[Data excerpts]
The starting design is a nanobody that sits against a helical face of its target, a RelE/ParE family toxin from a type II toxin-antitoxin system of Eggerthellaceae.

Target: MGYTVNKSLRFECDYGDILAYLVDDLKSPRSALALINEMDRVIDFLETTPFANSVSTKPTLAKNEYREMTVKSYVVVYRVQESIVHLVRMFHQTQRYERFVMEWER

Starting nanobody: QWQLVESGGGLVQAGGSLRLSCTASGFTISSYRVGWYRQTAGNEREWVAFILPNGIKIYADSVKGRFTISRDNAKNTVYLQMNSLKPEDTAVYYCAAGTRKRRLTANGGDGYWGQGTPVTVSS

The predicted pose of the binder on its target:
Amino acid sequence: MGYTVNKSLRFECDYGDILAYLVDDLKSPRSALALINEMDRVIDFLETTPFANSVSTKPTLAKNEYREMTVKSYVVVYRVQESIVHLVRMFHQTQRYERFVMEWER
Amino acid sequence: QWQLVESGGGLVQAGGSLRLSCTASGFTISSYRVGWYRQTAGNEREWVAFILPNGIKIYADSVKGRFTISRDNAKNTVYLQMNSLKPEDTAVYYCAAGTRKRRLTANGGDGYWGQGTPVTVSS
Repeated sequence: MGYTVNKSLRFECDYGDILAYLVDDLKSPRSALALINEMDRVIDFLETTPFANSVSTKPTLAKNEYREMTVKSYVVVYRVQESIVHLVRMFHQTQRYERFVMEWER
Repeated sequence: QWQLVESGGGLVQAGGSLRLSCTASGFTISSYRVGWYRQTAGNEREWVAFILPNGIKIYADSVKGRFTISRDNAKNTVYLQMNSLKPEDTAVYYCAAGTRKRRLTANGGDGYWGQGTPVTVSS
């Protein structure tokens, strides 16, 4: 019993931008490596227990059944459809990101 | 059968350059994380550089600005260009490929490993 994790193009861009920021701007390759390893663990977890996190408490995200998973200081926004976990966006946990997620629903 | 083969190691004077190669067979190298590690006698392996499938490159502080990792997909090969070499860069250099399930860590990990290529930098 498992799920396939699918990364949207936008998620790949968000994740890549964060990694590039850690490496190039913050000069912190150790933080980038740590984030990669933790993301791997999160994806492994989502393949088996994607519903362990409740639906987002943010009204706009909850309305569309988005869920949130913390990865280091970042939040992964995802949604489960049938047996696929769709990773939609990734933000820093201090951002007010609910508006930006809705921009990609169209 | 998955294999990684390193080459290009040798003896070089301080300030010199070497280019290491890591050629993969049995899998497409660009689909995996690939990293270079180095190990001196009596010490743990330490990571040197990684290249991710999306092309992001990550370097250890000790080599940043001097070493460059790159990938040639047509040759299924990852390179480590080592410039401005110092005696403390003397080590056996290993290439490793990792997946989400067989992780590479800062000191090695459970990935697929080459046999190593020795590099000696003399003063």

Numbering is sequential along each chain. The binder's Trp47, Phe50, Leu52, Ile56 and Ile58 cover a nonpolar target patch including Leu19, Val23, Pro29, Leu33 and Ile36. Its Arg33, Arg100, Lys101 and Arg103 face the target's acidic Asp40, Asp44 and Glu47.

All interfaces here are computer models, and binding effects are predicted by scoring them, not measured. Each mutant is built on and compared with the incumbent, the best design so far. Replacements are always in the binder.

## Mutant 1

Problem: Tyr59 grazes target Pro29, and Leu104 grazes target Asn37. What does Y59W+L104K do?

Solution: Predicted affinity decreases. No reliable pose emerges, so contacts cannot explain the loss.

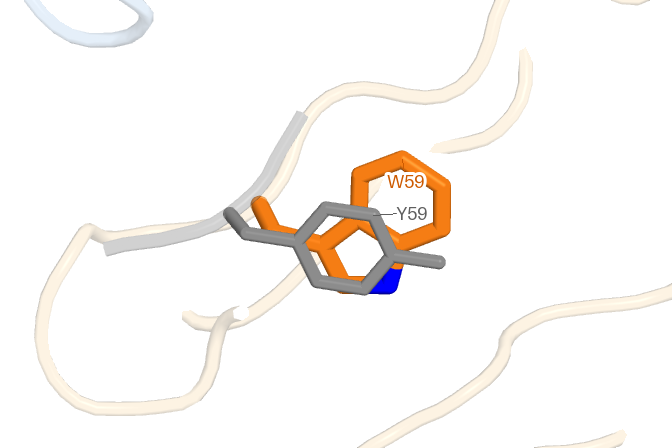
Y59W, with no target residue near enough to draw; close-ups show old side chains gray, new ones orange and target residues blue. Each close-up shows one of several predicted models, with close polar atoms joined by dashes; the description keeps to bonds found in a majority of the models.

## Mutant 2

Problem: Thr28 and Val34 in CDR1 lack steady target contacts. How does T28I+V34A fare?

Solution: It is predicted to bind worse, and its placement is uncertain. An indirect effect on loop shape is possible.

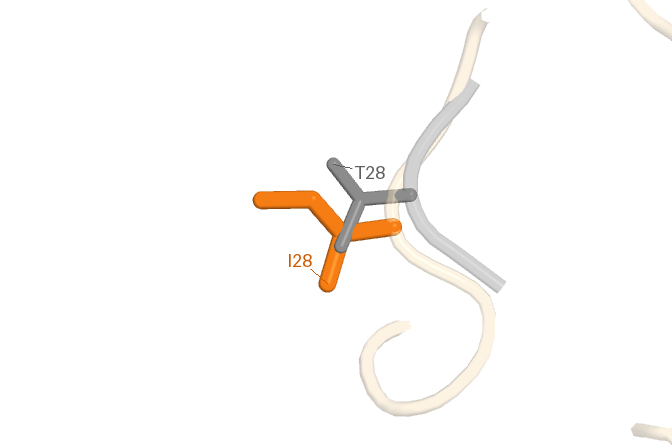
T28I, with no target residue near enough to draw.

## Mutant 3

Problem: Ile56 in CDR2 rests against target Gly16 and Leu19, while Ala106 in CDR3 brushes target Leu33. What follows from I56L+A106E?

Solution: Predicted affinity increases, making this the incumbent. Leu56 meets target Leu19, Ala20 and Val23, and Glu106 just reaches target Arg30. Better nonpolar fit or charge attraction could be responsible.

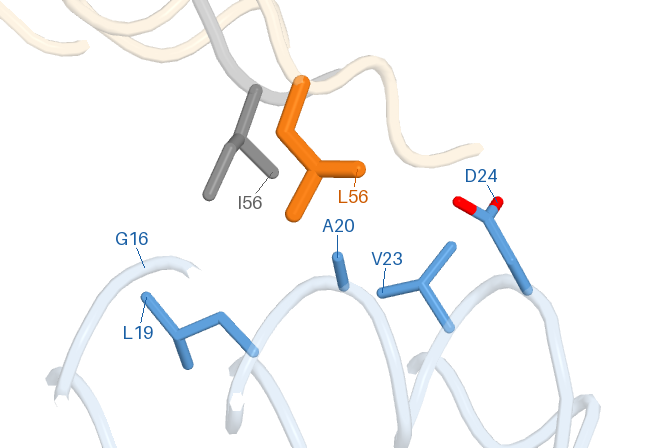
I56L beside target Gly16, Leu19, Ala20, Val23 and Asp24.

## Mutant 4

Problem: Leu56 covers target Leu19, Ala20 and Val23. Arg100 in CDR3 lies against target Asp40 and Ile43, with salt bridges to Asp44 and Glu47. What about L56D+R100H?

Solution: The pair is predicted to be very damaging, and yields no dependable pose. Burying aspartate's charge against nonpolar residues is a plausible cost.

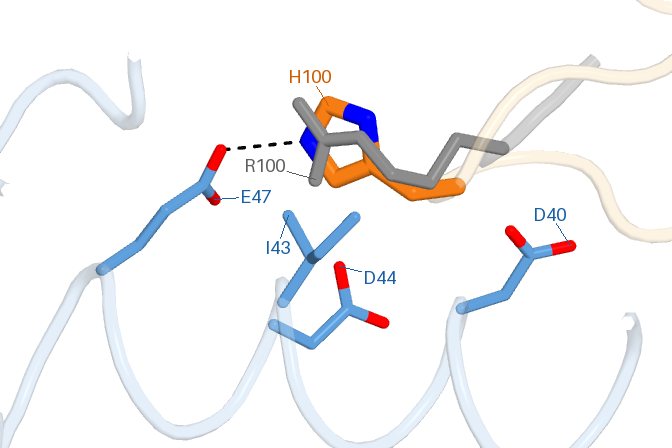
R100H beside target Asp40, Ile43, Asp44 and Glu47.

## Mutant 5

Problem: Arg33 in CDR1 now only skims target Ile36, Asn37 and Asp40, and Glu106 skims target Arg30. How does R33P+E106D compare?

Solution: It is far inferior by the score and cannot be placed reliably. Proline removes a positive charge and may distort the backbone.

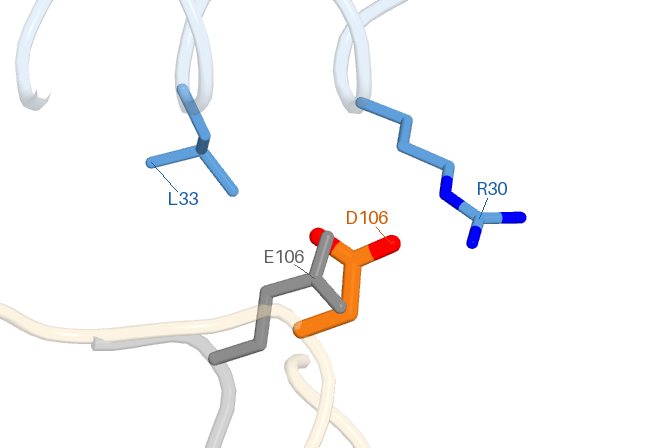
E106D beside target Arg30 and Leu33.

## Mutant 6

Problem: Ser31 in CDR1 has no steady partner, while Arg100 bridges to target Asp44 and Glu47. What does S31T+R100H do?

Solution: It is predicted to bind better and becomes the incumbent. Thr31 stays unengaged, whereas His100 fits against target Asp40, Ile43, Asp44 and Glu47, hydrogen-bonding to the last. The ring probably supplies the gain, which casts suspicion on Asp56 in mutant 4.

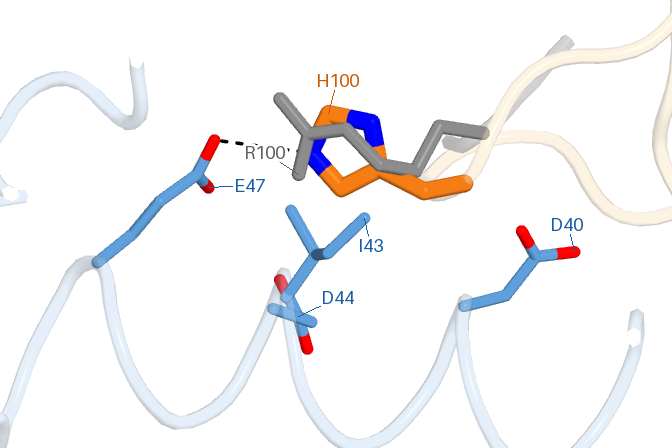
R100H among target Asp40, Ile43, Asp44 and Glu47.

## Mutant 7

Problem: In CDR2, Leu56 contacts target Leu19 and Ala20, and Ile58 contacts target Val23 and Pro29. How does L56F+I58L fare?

What is required -> Your answer must be the lines above from the one holding "Problem: Ile56 in" up to and including the one holding "## Mutant 4", exact and with no pictures.

Response below ->
Problem: Ile56 in CDR2 rests against target Gly16 and Leu19, while Ala106 in CDR3 brushes target Leu33. What follows from I56L+A106E?

Solution: Predicted affinity increases, making this the incumbent. Leu56 meets target Leu19, Ala20 and Val23, and Glu106 just reaches target Arg30. Better nonpolar fit or charge attraction could be responsible.

I56L beside target Gly16, Leu19, Ala20, Val23 and Asp24.

## Mutant 4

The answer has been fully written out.